Task description.
The task calls for the count of lines containing "running" in these records, given as a number with no other words.

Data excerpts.
[Start of Attachment]

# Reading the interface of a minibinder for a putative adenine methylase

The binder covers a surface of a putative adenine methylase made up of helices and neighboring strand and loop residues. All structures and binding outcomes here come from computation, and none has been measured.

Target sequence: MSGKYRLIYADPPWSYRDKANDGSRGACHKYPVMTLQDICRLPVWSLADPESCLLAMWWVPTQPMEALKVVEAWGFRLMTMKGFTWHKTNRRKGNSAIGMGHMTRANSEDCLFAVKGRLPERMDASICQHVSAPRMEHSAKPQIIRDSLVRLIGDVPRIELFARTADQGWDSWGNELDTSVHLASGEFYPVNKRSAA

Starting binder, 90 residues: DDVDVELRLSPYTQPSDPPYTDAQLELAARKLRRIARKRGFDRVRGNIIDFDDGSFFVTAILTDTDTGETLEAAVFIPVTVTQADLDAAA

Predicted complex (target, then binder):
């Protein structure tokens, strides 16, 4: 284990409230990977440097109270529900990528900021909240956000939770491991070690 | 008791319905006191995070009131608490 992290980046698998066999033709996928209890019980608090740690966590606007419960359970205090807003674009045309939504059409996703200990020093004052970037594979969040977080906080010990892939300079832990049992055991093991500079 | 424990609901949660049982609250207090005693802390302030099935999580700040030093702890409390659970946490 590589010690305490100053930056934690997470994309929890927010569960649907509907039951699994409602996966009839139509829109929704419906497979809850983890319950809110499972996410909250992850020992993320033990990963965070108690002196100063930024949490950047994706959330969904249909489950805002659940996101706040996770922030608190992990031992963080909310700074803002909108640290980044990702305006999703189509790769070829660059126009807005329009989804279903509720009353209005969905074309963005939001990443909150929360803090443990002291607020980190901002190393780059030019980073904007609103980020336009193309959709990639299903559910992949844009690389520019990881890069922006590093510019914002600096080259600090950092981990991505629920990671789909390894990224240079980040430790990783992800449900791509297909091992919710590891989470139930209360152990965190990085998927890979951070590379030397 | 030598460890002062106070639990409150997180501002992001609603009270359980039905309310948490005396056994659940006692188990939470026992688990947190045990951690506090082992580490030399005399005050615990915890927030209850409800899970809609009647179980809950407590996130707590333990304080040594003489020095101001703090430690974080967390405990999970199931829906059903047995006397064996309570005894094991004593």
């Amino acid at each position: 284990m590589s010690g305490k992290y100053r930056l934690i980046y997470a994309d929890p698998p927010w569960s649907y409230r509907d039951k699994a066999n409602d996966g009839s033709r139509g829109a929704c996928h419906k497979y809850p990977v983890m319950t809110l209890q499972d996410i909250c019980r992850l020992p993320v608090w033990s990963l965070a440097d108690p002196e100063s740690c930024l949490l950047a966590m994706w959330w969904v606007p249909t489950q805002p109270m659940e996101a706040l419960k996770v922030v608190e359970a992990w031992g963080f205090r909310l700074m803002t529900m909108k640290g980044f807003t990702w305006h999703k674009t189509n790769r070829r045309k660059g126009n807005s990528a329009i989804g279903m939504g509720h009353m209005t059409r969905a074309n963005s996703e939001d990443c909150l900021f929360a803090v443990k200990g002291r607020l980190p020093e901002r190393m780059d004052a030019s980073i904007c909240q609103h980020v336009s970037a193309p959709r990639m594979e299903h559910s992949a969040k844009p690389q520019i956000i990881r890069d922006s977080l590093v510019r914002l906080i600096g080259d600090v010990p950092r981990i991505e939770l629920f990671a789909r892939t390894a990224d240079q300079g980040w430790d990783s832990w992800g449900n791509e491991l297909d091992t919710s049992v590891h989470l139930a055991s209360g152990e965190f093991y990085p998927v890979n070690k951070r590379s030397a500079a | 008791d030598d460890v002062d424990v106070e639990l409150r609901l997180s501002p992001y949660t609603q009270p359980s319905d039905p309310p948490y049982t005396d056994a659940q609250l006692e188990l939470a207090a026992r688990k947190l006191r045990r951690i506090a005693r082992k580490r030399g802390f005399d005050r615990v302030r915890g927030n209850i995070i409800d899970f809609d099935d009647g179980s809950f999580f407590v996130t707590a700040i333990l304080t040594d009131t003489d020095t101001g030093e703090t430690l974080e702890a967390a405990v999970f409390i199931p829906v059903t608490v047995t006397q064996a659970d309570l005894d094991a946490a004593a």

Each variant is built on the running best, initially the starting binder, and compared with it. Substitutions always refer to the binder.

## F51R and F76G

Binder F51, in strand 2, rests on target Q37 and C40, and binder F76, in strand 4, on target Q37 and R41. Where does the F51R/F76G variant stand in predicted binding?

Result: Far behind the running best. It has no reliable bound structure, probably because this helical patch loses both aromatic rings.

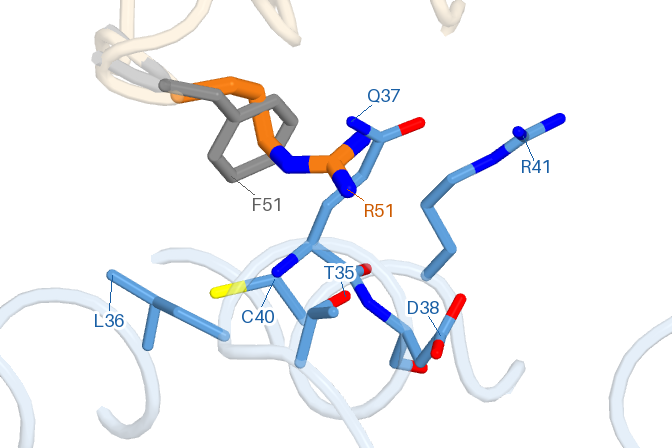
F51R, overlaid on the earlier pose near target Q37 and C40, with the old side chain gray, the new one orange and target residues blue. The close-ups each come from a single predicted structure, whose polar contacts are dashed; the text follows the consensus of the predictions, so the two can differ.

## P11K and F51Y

[End of Attachment]

Task output.
2